Ujian Nasional bagi siswa SMA dan SMP akan berlansung pada akhir April dan awal Mei tahun ini. Seperti pada tahun-tahun sebelumnya, pelaksanaan ujian nasional selalu disambut dengan perasaan cemas oleh bukan hanya siswa, tapi juga para guru dan orangtua siswa. Kecemasan itu pada akhirnya akan mempengaruhi proses bagaimana guru dan orangtua membelajarkan anak-anak mereka.

Tidak jarang kita temui orangtua yang memaksa anaknya untuk mengikuti kegiatan les atau pembelajaran tambahan di berbagai tempat. Tujuannya hanya satu, membuat anak-anak mereka sukses mendapatkan nilai yang baik dalam ujian nasional. Yang karena kegiatan itu, anak-anak telah kehilangan haknya untukbermain dan bersosialisasi secara wajar dengan lingkungannya. Waktu mereka habis untuk mempersiapkan diri menghadapi ujian nasional.
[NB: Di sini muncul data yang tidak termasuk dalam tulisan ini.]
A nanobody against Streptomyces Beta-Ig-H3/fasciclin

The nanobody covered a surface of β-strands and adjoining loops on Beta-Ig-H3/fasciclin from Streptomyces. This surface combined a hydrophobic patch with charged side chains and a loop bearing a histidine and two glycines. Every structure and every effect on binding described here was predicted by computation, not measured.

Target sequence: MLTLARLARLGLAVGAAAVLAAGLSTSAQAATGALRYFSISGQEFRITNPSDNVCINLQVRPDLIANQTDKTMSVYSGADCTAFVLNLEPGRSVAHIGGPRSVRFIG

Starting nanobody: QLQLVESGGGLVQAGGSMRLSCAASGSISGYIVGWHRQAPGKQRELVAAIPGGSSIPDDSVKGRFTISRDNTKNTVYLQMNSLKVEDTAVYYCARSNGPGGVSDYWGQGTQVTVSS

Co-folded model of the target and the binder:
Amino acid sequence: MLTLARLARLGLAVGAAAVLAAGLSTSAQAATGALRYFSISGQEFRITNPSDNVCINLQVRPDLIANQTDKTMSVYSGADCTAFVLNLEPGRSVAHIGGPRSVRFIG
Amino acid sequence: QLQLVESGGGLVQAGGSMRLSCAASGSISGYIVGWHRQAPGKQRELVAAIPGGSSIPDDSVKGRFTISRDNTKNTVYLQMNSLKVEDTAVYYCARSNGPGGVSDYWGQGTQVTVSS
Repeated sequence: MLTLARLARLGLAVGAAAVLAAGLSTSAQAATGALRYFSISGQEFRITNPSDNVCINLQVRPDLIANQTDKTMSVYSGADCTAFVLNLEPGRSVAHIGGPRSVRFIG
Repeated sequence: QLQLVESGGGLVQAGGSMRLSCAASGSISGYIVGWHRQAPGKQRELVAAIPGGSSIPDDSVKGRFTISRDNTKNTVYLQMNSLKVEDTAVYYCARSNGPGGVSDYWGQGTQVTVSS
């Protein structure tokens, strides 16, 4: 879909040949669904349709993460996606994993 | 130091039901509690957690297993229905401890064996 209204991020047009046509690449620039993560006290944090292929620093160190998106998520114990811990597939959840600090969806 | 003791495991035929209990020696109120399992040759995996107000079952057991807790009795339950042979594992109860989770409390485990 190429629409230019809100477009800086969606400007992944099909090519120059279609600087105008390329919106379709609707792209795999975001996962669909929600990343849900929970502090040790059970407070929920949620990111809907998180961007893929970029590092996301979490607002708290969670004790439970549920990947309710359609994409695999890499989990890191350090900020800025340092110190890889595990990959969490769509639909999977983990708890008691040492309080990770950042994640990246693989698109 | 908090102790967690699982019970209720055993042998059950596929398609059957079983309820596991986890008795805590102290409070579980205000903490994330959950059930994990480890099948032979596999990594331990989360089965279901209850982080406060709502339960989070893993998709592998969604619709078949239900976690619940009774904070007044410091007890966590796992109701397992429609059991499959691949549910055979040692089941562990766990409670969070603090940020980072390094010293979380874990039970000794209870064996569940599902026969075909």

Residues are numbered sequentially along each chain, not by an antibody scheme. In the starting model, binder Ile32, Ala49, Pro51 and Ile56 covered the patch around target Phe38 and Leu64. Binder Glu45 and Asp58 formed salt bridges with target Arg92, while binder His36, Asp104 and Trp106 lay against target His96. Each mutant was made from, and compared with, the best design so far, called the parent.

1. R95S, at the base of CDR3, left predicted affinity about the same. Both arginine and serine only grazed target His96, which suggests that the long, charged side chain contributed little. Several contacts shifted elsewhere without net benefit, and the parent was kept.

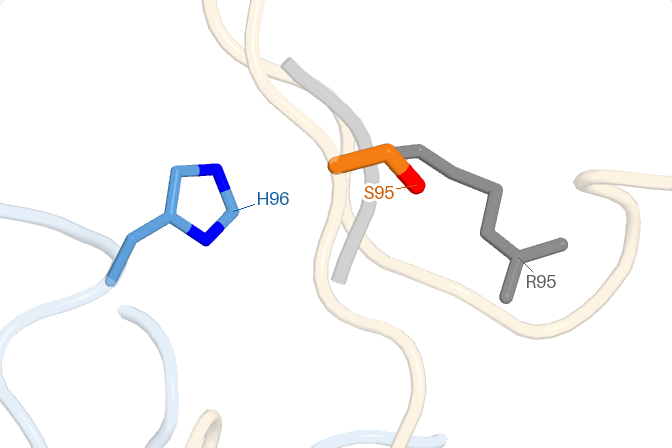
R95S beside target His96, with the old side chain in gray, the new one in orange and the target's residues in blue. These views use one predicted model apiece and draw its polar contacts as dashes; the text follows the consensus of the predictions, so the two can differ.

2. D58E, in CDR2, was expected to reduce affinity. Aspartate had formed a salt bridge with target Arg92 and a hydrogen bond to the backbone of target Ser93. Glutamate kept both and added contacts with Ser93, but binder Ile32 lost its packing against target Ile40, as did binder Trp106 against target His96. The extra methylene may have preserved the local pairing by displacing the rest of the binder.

Bukan hanya orangtua, guru pun juga tidak kalah paniknya. Di sekolah, mereka mengadakan kegiatan pembelajaran tambahan. Ujicoba ujian nasional juga dilakukan berulang-ulang. Dan tak lupa, segala macam trik mengerjakan soal dimantapkan untuk dikuasai siswa. Bahkan, tak jarang trik-trik licik juga ikut diajarkan kepada siswa: bagaimana membantu siswa yang lain atau sebaliknya, bagaimana mencari contekan dari siswa yang lain. Dari sinilah, malpraktik pembelajaran bermula dan  kegiatan yang anti-pedagogi mulai terjadi.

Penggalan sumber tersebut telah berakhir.